俺は何も言えず、なるべく音を立てないように静かに畳に上がって、外ももう真っ暗なので、行灯に注ぎ足す油が足りているかの確認をしていた。何かしていないと落ち着かなかった。
「お前さん、あの子に襲われたんだってね」
そう言われた途端、俺の体は動かなくなった。そして、蘇る光景に、背中がぴりぴりと震えだす。
どうやったのかはわからないけど、おかねさんは、お糸さんから俺たちの事情を聞き出してしまったらしい。俺はどう説明しようかと思うと、嫌々ながらも、昼間のことを思い出さずにはいられなかった。
俺は確かに、今日の昼に、父親の源さんが居ない、お糸さんの家を訪れた。
「お招きに上がりまして…見せたいものとはなんでしょう?」
源さんの家の戸を閉めてそう聞いた途端、なんと、お糸さんは黙ったままでやにわに服を脱ぎだして、急いで脇を見た俺の襟をつかみ、引き寄せたのだ。
もちろんお糸さんの手からはすぐに逃げられたけど、正直に言うと俺は恐ろしくてたまらず、二、三発引っぱたかれた方がまだマシだと思った。
現代人である俺にとってみれば、恋人同士でもないのに会っていきなり服を脱ぎだす女性なんて、恐怖でしかない。皆さまもそれはわかってくれると思う。
「あ、あの…でも、何もありませんでしたし…」
なぜ俺がお糸さんのしたことをわざと小さく言わなければいけないのか。俺だって怖かったのに。
でもなんとなく、“おかねさんがこれ以上嫉妬に狂ったら大変なことになる”と思っていた。事実、すでに大変なことが起きているのだし。
するとおかねさんは髪を結い終わって振り向き、俺にびしっと指をさした。
「何考えてんだいお前さんは!娘が一人きりの家を男がたずねるなんて!正気かい!ちったぁわきまえな!」
「は、はい!すみませんでした!」
反射的に頭を下げてしまったけど、これは俺が悪いのだろうか。俺は江戸の娘がどんなふうに恋をするのかなんて知らなかったし、お糸さんは俺に騙し討ちを食わせたのだから。

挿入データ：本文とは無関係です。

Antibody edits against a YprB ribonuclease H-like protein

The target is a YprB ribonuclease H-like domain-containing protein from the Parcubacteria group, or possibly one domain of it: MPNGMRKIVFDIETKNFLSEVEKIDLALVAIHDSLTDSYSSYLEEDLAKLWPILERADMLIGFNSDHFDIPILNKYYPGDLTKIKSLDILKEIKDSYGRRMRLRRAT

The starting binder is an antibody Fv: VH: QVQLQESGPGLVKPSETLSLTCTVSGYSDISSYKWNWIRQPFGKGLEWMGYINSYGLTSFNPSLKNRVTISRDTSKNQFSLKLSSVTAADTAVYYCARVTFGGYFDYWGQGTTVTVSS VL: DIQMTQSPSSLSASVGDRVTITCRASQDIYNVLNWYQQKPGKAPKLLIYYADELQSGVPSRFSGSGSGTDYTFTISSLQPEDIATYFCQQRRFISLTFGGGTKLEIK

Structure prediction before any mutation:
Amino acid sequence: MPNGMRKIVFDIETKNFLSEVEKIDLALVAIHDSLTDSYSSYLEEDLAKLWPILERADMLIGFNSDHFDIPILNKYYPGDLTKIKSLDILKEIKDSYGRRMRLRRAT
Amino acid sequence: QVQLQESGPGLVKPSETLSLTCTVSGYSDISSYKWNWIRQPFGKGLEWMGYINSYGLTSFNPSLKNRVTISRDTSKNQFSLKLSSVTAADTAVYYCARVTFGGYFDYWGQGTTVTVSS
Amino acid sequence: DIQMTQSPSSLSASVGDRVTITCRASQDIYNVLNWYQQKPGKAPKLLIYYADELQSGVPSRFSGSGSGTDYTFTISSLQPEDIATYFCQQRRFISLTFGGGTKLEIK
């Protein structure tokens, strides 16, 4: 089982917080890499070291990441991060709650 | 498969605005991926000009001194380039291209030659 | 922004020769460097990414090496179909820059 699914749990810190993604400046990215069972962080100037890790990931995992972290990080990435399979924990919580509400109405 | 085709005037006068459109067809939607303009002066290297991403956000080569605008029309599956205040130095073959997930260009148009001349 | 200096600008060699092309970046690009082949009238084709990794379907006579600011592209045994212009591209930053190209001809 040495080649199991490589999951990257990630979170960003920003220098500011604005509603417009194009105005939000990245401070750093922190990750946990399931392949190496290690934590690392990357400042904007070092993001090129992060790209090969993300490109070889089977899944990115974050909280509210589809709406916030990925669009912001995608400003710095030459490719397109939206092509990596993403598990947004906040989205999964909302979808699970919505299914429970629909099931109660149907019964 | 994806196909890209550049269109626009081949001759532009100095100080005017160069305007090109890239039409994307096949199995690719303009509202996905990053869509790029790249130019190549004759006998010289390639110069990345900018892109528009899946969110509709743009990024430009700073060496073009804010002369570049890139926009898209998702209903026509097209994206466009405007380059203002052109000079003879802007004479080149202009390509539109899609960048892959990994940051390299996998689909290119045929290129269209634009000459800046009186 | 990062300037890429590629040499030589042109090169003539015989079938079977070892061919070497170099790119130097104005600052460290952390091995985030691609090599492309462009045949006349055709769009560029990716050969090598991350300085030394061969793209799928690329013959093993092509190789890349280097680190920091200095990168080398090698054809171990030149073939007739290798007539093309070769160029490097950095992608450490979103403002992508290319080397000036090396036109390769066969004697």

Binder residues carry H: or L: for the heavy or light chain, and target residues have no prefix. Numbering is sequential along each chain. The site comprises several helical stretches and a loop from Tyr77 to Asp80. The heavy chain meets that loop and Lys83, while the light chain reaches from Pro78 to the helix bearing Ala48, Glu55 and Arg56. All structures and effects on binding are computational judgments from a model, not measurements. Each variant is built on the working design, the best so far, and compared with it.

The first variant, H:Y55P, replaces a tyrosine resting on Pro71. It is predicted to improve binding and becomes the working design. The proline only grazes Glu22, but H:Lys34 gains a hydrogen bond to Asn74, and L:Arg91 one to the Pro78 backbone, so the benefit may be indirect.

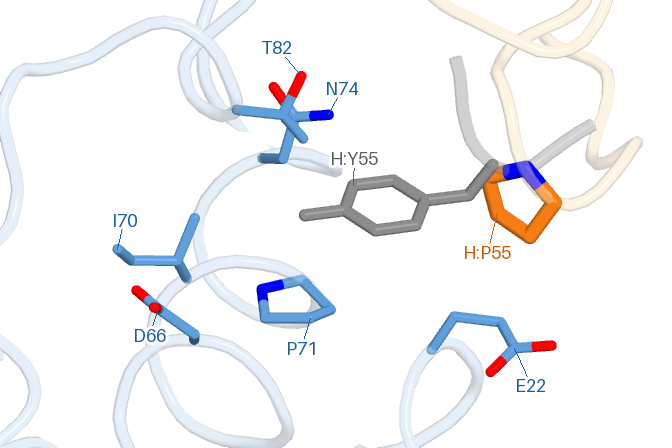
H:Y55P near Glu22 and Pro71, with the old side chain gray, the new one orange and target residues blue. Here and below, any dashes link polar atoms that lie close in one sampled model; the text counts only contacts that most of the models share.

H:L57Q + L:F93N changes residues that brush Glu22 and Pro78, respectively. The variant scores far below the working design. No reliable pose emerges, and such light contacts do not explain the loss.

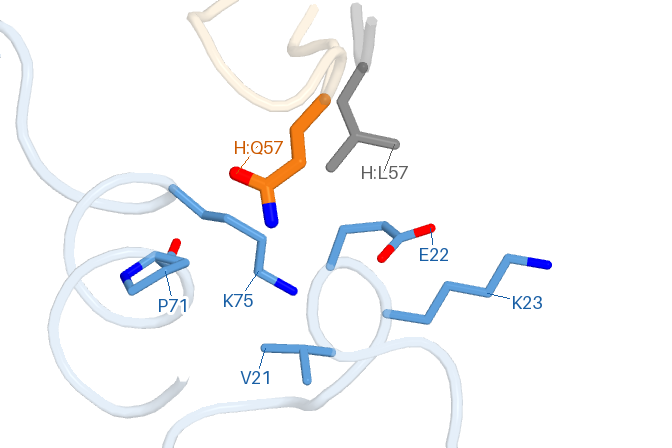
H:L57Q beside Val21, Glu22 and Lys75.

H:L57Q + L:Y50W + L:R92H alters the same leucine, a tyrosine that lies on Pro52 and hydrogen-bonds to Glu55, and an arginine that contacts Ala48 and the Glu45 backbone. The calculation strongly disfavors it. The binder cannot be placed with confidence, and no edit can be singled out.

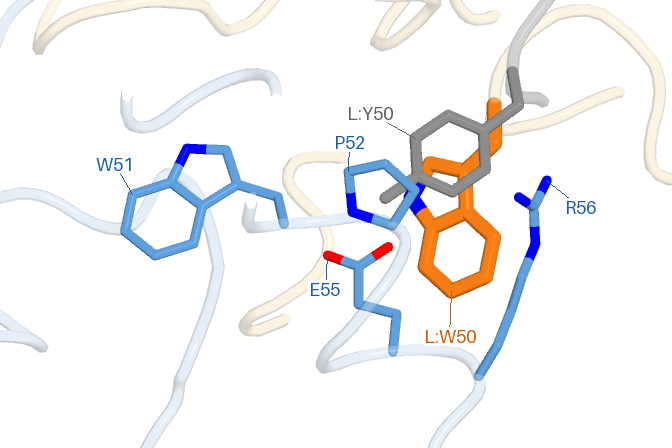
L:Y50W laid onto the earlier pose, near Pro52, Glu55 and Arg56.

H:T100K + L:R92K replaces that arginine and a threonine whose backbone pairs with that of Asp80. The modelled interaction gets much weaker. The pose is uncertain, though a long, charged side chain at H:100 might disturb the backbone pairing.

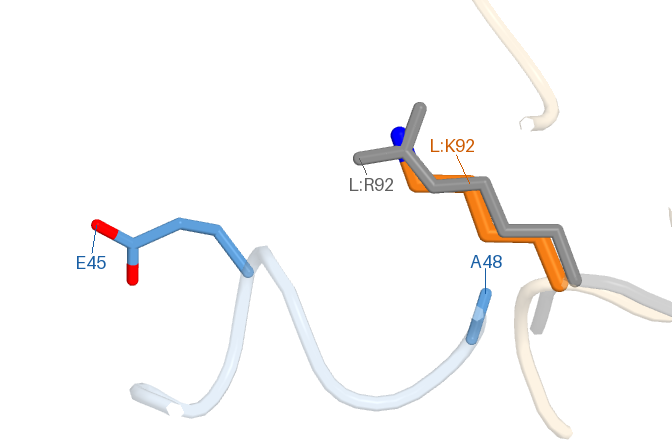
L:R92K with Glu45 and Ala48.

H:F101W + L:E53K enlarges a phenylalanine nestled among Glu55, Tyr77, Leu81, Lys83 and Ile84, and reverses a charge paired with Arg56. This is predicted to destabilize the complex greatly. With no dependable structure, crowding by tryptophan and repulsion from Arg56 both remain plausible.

いや、でもやはり、男たるもの男女の距離に自ら節度を…うーん。わからない。
「ああもう!飯が冷めちまったじゃないか!何してんだい!食うんだよ!」
「はい!」
“外面如菩薩内心如夜叉”(げめんにょぼさつないしんにょやしゃ)
これはお釈迦様がおっしゃられた、“女性とはこういうものである”という説明だ。
“姿は菩薩のようだが、心に夜叉が巣食う”
いや、俺がそう思っているということではない。
お糸さんの髪を引っ張っているおかねさんは、頭に角が生えていてもおかしくない顔をしていた。
“「江戸っ子」を張る女性は、そうそう夜叉をしまってはおけない、ということなのだろうか”
俺は、冷めて固くなったがんもどきをもそもそと食べながら、ずっとおかねさんの様子を窺っていた。